Records excerpted from a collection
::::::
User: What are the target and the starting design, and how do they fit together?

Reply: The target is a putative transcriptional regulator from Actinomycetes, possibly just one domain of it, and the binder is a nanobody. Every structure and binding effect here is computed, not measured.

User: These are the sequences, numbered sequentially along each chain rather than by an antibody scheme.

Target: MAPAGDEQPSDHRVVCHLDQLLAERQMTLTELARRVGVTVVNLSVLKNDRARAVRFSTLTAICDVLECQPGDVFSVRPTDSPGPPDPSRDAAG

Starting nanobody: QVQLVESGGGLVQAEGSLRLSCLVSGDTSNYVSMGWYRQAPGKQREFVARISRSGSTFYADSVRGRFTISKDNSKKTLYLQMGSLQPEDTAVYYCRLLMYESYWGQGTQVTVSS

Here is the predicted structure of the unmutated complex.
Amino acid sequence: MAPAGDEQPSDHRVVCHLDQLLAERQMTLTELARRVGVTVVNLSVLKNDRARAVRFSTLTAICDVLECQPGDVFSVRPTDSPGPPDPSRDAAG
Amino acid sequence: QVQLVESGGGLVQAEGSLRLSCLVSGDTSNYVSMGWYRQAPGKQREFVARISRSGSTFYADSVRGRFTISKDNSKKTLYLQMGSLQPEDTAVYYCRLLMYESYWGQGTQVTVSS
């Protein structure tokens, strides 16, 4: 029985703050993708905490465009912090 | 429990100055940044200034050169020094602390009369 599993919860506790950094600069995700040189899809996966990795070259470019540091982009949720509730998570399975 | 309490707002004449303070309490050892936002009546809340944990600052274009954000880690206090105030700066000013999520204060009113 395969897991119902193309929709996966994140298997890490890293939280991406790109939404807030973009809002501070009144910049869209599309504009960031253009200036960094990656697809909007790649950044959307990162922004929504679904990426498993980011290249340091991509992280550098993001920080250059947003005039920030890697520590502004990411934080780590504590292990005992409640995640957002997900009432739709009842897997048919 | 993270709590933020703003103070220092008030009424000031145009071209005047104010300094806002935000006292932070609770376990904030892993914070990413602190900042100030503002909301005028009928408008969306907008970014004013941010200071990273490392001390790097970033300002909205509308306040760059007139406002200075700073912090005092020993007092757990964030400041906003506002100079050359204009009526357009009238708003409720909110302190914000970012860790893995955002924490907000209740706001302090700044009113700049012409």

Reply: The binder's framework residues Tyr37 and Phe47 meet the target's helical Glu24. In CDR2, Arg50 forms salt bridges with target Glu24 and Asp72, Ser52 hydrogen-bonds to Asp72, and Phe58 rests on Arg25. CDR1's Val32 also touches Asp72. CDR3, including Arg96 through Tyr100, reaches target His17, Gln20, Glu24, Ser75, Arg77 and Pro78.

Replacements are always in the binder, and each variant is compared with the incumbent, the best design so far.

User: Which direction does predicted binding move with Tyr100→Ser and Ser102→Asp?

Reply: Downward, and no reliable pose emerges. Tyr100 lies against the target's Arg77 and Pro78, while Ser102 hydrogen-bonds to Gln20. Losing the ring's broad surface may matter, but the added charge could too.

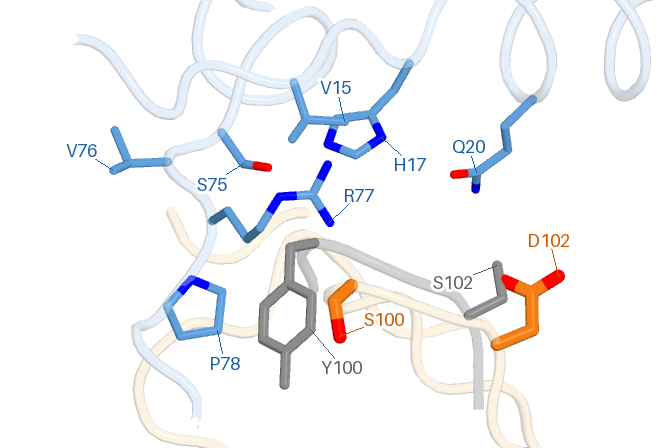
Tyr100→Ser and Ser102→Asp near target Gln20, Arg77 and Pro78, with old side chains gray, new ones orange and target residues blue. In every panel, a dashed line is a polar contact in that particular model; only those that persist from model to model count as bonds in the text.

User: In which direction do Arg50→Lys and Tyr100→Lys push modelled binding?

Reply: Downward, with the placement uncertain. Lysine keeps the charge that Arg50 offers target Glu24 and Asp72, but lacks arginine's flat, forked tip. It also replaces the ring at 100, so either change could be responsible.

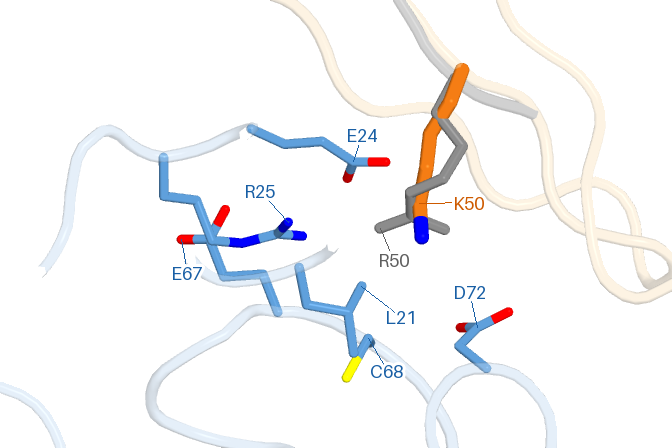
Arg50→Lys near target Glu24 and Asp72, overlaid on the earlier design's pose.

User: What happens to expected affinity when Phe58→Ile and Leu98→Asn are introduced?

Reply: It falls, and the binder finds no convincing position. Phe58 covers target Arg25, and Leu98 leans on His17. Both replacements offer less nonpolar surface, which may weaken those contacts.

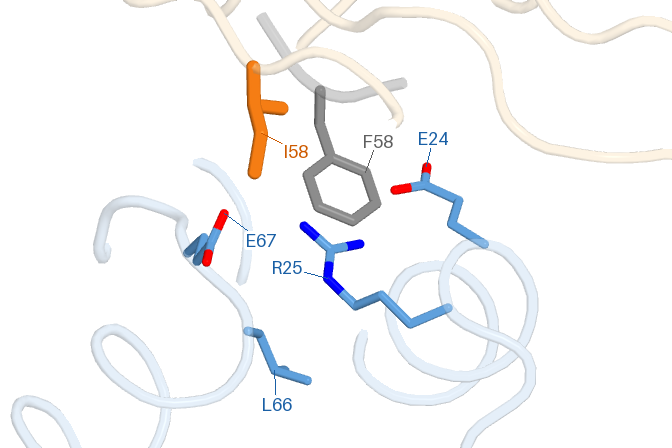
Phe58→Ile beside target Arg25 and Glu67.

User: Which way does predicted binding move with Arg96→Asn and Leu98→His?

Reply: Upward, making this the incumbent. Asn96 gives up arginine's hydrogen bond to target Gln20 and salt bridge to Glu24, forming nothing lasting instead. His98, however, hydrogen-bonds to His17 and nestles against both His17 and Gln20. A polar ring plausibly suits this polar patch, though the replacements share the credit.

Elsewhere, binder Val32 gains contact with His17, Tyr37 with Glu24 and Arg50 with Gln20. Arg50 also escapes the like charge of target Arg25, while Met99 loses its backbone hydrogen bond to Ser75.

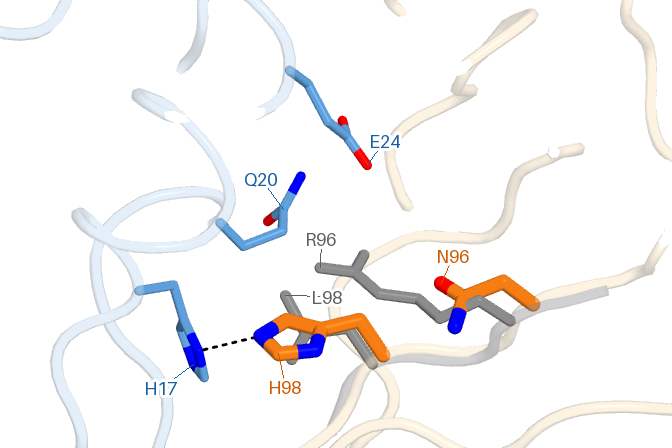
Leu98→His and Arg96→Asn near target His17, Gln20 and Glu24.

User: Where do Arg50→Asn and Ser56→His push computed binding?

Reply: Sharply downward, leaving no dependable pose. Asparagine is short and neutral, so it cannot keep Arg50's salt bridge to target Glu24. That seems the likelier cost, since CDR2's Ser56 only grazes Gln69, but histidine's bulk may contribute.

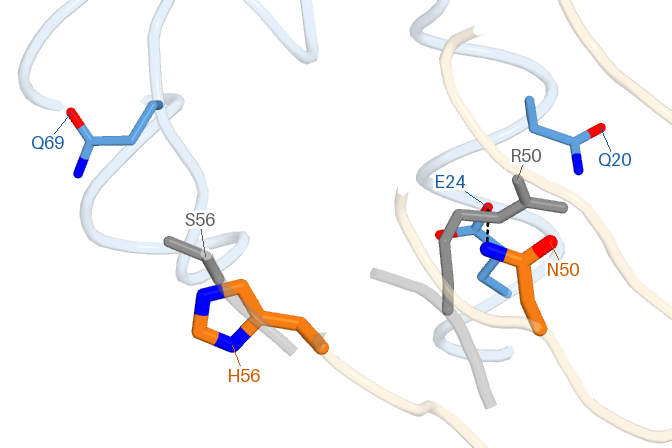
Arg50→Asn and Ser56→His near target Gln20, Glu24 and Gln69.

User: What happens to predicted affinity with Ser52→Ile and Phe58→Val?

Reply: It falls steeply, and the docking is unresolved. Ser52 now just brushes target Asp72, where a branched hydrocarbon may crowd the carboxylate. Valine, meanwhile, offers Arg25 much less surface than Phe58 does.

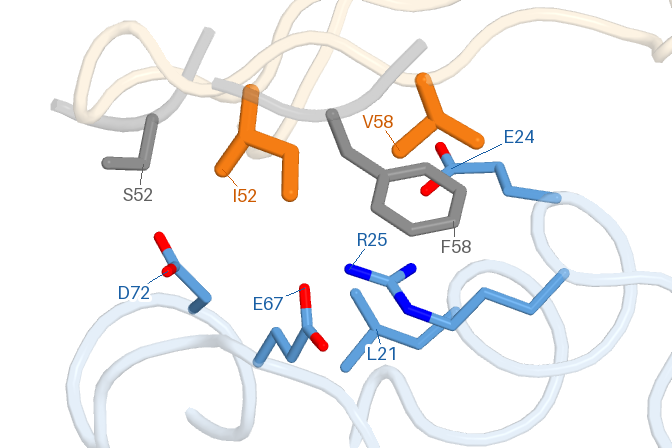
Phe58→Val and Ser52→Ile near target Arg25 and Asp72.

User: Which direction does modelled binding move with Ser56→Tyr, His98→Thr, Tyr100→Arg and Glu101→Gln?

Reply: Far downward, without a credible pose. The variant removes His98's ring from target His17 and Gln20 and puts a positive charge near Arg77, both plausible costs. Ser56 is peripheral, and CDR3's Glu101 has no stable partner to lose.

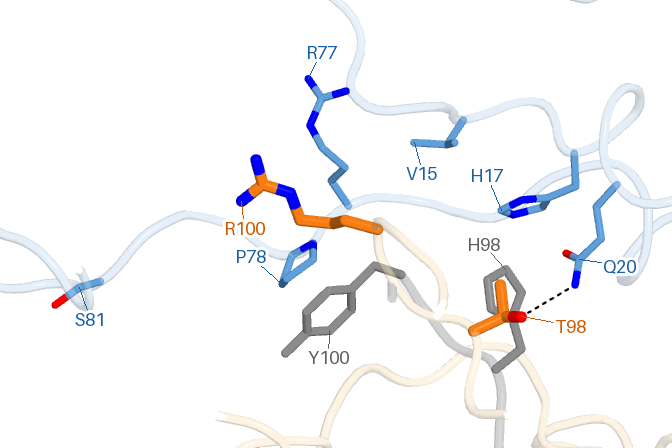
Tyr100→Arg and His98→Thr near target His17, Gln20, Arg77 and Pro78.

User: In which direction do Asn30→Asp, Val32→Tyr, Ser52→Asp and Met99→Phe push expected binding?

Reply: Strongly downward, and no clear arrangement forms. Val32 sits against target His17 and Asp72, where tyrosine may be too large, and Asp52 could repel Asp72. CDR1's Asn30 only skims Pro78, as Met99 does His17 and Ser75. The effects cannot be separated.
::::::
AIM OF THE TASK -> Take the entries shown above and quote them verbatim, passing over the pictures.

SOLUTION FOR THIS TASK ->
User: What are the target and the starting design, and how do they fit together?

Reply: The target is a putative transcriptional regulator from Actinomycetes, possibly just one domain of it, and the binder is a nanobody. Every structure and binding effect here is computed, not measured.

User: These are the sequences, numbered sequentially along each chain rather than by an antibody scheme.

Target: MAPAGDEQPSDHRVVCHLDQLLAERQMTLTELARRVGVTVVNLSVLKNDRARAVRFSTLTAICDVLECQPGDVFSVRPTDSPGPPDPSRDAAG

Starting nanobody: QVQLVESGGGLVQAEGSLRLSCLVSGDTSNYVSMGWYRQAPGKQREFVARISRSGSTFYADSVRGRFTISKDNSKKTLYLQMGSLQPEDTAVYYCRLLMYESYWGQGTQVTVSS

Here is the predicted structure of the unmutated complex.
Amino acid sequence: MAPAGDEQPSDHRVVCHLDQLLAERQMTLTELARRVGVTVVNLSVLKNDRARAVRFSTLTAICDVLECQPGDVFSVRPTDSPGPPDPSRDAAG
Amino acid sequence: QVQLVESGGGLVQAEGSLRLSCLVSGDTSNYVSMGWYRQAPGKQREFVARISRSGSTFYADSVRGRFTISKDNSKKTLYLQMGSLQPEDTAVYYCRLLMYESYWGQGTQVTVSS
């Protein structure tokens, strides 16, 4: 029985703050993708905490465009912090 | 429990100055940044200034050169020094602390009369 599993919860506790950094600069995700040189899809996966990795070259470019540091982009949720509730998570399975 | 309490707002004449303070309490050892936002009546809340944990600052274009954000880690206090105030700066000013999520204060009113 395969897991119902193309929709996966994140298997890490890293939280991406790109939404807030973009809002501070009144910049869209599309504009960031253009200036960094990656697809909007790649950044959307990162922004929504679904990426498993980011290249340091991509992280550098993001920080250059947003005039920030890697520590502004990411934080780590504590292990005992409640995640957002997900009432739709009842897997048919 | 993270709590933020703003103070220092008030009424000031145009071209005047104010300094806002935000006292932070609770376990904030892993914070990413602190900042100030503002909301005028009928408008969306907008970014004013941010200071990273490392001390790097970033300002909205509308306040760059007139406002200075700073912090005092020993007092757990964030400041906003506002100079050359204009009526357009009238708003409720909110302190914000970012860790893995955002924490907000209740706001302090700044009113700049012409």

Reply: The binder's framework residues Tyr37 and Phe47 meet the target's helical Glu24. In CDR2, Arg50 forms salt bridges with target Glu24 and Asp72, Ser52 hydrogen-bonds to Asp72, and Phe58 rests on Arg25. CDR1's Val32 also touches Asp72. CDR3, including Arg96 through Tyr100, reaches target His17, Gln20, Glu24, Ser75, Arg77 and Pro78.

Replacements are always in the binder, and each variant is compared with the incumbent, the best design so far.

User: Which direction does predicted binding move with Tyr100→Ser and Ser102→Asp?

Reply: Downward, and no reliable pose emerges. Tyr100 lies against the target's Arg77 and Pro78, while Ser102 hydrogen-bonds to Gln20. Losing the ring's broad surface may matter, but the added charge could too.

Tyr100→Ser and Ser102→Asp near target Gln20, Arg77 and Pro78, with old side chains gray, new ones orange and target residues blue. In every panel, a dashed line is a polar contact in that particular model; only those that persist from model to model count as bonds in the text.

User: In which direction do Arg50→Lys and Tyr100→Lys push modelled binding?

Reply: Downward, with the placement uncertain. Lysine keeps the charge that Arg50 offers target Glu24 and Asp72, but lacks arginine's flat, forked tip. It also replaces the ring at 100, so either change could be responsible.

Arg50→Lys near target Glu24 and Asp72, overlaid on the earlier design's pose.

User: What happens to expected affinity when Phe58→Ile and Leu98→Asn are introduced?

Reply: It falls, and the binder finds no convincing position. Phe58 covers target Arg25, and Leu98 leans on His17. Both replacements offer less nonpolar surface, which may weaken those contacts.

Phe58→Ile beside target Arg25 and Glu67.

User: Which way does predicted binding move with Arg96→Asn and Leu98→His?

Reply: Upward, making this the incumbent. Asn96 gives up arginine's hydrogen bond to target Gln20 and salt bridge to Glu24, forming nothing lasting instead. His98, however, hydrogen-bonds to His17 and nestles against both His17 and Gln20. A polar ring plausibly suits this polar patch, though the replacements share the credit.

Elsewhere, binder Val32 gains contact with His17, Tyr37 with Glu24 and Arg50 with Gln20. Arg50 also escapes the like charge of target Arg25, while Met99 loses its backbone hydrogen bond to Ser75.

Leu98→His and Arg96→Asn near target His17, Gln20 and Glu24.

User: Where do Arg50→Asn and Ser56→His push computed binding?

Reply: Sharply downward, leaving no dependable pose. Asparagine is short and neutral, so it cannot keep Arg50's salt bridge to target Glu24. That seems the likelier cost, since CDR2's Ser56 only grazes Gln69, but histidine's bulk may contribute.

Arg50→Asn and Ser56→His near target Gln20, Glu24 and Gln69.

User: What happens to predicted affinity with Ser52→Ile and Phe58→Val?

Reply: It falls steeply, and the docking is unresolved. Ser52 now just brushes target Asp72, where a branched hydrocarbon may crowd the carboxylate. Valine, meanwhile, offers Arg25 much less surface than Phe58 does.

Phe58→Val and Ser52→Ile near target Arg25 and Asp72.

User: Which direction does modelled binding move with Ser56→Tyr, His98→Thr, Tyr100→Arg and Glu101→Gln?

Reply: Far downward, without a credible pose. The variant removes His98's ring from target His17 and Gln20 and puts a positive charge near Arg77, both plausible costs. Ser56 is peripheral, and CDR3's Glu101 has no stable partner to lose.

Tyr100→Arg and His98→Thr near target His17, Gln20, Arg77 and Pro78.

User: In which direction do Asn30→Asp, Val32→Tyr, Ser52→Asp and Met99→Phe push expected binding?

Reply: Strongly downward, and no clear arrangement forms. Val32 sits against target His17 and Asp72, where tyrosine may be too large, and Asp52 could repel Asp72. CDR1's Asn30 only skims Pro78, as Met99 does His17 and Ser75. The effects cannot be separated.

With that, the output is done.